= DESCRIPTION OF THE TASK =
Pull every line holding the string "along" from the records below.

-- Opening Marker --

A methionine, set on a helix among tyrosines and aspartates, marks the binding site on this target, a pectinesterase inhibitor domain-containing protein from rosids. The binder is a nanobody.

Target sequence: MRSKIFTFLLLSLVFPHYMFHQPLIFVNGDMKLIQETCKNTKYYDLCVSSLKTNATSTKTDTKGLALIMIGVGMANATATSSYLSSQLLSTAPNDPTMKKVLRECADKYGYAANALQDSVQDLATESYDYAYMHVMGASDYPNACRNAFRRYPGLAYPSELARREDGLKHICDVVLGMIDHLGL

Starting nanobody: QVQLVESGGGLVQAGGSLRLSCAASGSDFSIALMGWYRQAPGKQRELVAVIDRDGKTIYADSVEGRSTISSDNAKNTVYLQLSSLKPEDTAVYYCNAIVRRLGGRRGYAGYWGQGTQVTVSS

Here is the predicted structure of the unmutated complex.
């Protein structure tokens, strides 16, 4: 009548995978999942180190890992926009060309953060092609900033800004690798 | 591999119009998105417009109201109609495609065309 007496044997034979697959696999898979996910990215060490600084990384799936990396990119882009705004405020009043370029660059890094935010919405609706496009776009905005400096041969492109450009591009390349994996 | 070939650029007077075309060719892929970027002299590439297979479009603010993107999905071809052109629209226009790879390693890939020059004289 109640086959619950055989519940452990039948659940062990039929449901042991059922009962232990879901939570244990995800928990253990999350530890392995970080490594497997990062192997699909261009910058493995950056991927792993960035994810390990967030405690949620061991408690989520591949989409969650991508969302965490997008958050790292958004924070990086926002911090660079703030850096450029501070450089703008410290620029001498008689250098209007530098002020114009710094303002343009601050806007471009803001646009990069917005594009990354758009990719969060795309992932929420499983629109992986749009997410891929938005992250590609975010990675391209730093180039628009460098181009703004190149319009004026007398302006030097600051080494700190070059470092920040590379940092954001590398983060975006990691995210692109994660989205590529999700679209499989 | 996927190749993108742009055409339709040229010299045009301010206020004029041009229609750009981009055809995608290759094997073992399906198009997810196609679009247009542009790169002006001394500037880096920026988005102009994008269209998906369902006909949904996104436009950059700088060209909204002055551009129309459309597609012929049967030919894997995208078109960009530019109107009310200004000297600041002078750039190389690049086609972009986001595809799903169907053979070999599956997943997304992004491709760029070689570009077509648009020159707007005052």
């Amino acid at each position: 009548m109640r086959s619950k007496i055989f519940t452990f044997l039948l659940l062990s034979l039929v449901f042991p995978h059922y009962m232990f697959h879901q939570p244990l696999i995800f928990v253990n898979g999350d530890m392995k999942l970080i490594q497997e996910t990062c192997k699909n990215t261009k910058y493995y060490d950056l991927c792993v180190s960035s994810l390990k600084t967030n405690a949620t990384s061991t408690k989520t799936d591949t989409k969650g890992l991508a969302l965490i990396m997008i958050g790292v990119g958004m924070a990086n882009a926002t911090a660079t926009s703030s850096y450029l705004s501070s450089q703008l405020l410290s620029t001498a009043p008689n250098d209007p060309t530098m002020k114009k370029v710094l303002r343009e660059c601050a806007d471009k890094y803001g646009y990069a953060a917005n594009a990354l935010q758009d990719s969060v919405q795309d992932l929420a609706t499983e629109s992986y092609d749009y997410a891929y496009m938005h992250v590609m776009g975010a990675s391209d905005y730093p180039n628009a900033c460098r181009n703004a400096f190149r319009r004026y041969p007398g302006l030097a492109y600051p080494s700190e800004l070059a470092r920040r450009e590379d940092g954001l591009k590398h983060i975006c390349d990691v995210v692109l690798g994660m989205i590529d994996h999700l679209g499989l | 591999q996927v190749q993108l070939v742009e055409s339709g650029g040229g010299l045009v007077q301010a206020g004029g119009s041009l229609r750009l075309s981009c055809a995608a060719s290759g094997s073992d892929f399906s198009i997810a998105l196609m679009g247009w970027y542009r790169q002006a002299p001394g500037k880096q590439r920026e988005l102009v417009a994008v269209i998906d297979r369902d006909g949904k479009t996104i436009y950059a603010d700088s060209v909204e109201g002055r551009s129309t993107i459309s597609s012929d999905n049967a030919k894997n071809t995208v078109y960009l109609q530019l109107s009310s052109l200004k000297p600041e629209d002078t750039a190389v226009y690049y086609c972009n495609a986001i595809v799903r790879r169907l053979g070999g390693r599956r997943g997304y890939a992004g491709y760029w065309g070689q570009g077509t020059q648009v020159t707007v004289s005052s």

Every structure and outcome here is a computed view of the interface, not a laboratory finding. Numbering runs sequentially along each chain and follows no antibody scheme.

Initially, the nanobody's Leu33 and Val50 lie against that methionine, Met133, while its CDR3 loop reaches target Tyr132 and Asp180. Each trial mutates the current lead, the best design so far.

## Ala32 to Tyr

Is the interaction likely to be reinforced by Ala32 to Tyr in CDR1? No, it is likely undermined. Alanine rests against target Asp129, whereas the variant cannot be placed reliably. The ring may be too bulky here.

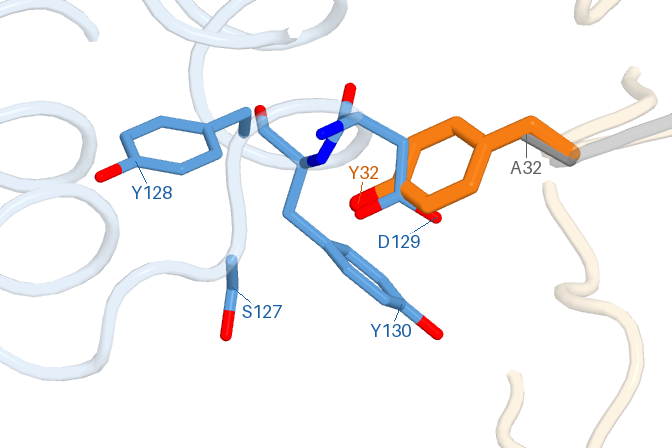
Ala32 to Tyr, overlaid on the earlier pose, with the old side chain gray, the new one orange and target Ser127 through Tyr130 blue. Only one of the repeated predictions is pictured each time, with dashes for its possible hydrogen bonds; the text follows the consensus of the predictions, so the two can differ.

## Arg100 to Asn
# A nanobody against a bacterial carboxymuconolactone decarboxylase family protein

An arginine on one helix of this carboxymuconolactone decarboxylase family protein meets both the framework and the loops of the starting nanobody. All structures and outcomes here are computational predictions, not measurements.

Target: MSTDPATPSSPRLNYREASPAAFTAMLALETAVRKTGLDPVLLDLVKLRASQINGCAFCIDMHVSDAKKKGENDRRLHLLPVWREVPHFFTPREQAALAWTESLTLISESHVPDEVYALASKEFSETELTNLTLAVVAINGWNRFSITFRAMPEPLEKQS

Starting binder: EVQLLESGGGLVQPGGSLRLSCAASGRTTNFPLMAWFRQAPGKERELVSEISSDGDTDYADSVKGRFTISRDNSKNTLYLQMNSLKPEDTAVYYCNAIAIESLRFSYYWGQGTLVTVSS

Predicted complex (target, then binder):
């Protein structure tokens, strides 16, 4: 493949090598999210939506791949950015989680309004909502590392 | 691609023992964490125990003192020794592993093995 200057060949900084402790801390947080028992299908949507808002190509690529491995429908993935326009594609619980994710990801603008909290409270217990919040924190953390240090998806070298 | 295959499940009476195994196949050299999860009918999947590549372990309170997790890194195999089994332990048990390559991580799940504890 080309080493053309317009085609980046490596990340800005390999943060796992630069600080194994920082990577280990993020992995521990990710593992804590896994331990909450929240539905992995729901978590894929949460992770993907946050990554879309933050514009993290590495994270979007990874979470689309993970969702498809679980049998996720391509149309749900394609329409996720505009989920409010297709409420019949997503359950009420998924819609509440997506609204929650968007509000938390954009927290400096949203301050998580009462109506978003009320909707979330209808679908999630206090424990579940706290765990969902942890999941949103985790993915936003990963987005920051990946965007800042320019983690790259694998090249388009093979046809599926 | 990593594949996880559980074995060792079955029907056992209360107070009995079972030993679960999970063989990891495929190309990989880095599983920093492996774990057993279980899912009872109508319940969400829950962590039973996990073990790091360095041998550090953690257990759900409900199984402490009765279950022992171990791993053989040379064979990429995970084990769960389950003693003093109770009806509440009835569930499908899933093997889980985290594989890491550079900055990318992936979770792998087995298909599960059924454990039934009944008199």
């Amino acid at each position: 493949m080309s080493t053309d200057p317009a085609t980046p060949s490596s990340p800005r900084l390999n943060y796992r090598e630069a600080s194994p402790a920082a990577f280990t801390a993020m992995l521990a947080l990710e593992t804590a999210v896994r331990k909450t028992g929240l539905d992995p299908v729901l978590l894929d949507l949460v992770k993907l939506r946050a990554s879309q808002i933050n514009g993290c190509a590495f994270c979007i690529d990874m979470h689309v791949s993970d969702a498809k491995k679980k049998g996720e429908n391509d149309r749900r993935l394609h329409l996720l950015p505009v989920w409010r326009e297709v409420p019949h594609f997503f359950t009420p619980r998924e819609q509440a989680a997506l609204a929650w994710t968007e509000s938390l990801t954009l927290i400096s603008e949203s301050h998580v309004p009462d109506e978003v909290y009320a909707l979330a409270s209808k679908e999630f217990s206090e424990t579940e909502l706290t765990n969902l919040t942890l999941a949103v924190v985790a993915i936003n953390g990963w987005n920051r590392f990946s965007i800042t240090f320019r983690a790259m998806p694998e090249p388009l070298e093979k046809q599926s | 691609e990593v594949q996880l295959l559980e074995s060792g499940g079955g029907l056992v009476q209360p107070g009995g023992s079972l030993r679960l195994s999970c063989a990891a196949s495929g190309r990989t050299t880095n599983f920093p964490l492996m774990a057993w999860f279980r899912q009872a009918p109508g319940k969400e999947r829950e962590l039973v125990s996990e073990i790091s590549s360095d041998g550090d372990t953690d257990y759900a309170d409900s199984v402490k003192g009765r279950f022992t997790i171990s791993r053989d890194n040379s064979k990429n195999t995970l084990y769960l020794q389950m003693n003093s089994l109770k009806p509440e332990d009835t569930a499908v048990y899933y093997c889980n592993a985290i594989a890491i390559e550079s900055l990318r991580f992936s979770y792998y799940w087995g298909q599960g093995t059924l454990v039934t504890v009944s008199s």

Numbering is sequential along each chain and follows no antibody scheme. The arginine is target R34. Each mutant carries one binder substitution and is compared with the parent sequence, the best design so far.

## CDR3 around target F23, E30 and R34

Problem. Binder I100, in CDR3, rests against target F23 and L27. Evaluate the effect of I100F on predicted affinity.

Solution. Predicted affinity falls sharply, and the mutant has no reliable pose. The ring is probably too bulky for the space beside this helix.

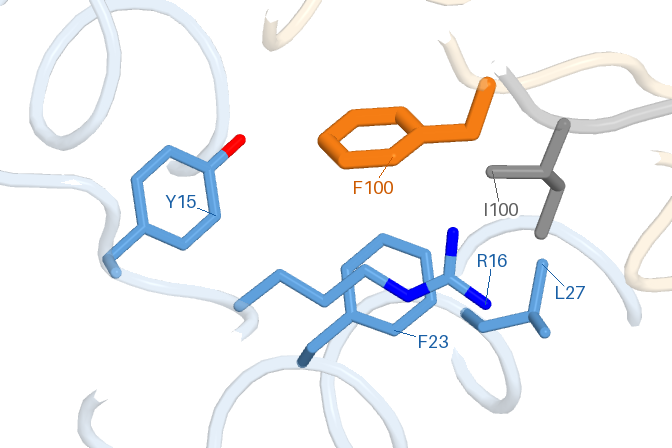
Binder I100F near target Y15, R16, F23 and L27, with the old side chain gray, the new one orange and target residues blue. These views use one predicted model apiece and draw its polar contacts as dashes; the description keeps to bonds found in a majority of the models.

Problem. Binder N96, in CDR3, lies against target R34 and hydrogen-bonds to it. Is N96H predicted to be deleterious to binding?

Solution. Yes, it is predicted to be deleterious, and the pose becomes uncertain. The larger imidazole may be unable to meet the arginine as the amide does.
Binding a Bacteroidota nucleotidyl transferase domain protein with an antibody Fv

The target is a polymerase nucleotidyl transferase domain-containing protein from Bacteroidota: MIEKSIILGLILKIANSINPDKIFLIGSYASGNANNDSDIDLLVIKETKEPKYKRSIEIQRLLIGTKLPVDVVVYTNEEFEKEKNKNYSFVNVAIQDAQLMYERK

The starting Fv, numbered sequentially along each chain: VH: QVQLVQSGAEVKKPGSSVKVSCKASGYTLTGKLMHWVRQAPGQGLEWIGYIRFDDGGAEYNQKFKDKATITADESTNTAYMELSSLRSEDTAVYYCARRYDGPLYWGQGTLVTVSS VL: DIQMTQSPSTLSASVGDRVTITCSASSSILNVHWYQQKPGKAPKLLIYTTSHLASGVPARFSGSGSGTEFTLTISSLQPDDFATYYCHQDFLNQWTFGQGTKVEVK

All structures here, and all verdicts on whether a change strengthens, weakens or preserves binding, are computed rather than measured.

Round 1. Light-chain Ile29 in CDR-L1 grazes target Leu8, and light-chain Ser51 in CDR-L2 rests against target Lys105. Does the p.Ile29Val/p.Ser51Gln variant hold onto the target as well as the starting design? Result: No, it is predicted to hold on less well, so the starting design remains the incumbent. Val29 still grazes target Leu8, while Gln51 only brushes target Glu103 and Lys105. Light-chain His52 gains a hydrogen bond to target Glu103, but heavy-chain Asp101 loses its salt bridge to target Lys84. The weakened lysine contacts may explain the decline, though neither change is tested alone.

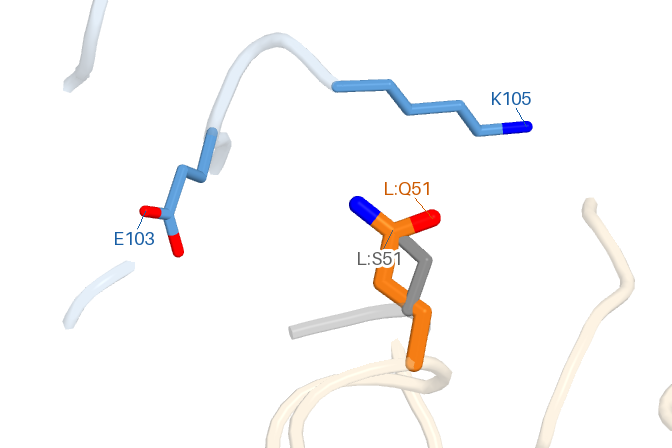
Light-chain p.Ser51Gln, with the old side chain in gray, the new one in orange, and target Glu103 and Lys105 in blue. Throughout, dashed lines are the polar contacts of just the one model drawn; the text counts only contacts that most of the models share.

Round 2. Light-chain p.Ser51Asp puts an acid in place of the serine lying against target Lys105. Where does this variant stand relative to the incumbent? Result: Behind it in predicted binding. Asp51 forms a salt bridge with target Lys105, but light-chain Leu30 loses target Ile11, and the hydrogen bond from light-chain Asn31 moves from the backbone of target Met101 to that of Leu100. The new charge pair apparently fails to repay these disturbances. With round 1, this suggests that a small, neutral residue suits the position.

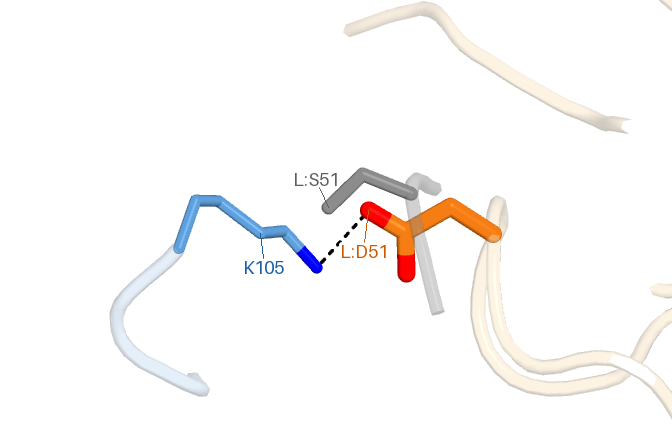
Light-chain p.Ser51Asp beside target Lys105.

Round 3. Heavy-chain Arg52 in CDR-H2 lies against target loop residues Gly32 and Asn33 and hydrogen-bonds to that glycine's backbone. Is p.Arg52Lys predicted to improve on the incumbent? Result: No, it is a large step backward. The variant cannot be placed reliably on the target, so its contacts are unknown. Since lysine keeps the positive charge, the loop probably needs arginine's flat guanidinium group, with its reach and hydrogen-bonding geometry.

-- Closing Marker --

= ANSWER FOR THIS EXERCISE =
Every structure and outcome here is a computed view of the interface, not a laboratory finding. Numbering runs sequentially along each chain and follows no antibody scheme.
Numbering is sequential along each chain and follows no antibody scheme. The arginine is target R34. Each mutant carries one binder substitution and is compared with the parent sequence, the best design so far.
The starting Fv, numbered sequentially along each chain: VH: QVQLVQSGAEVKKPGSSVKVSCKASGYTLTGKLMHWVRQAPGQGLEWIGYIRFDDGGAEYNQKFKDKATITADESTNTAYMELSSLRSEDTAVYYCARRYDGPLYWGQGTLVTVSS VL: DIQMTQSPSTLSASVGDRVTITCSASSSILNVHWYQQKPGKAPKLLIYTTSHLASGVPARFSGSGSGTEFTLTISSLQPDDFATYYCHQDFLNQWTFGQGTKVEVK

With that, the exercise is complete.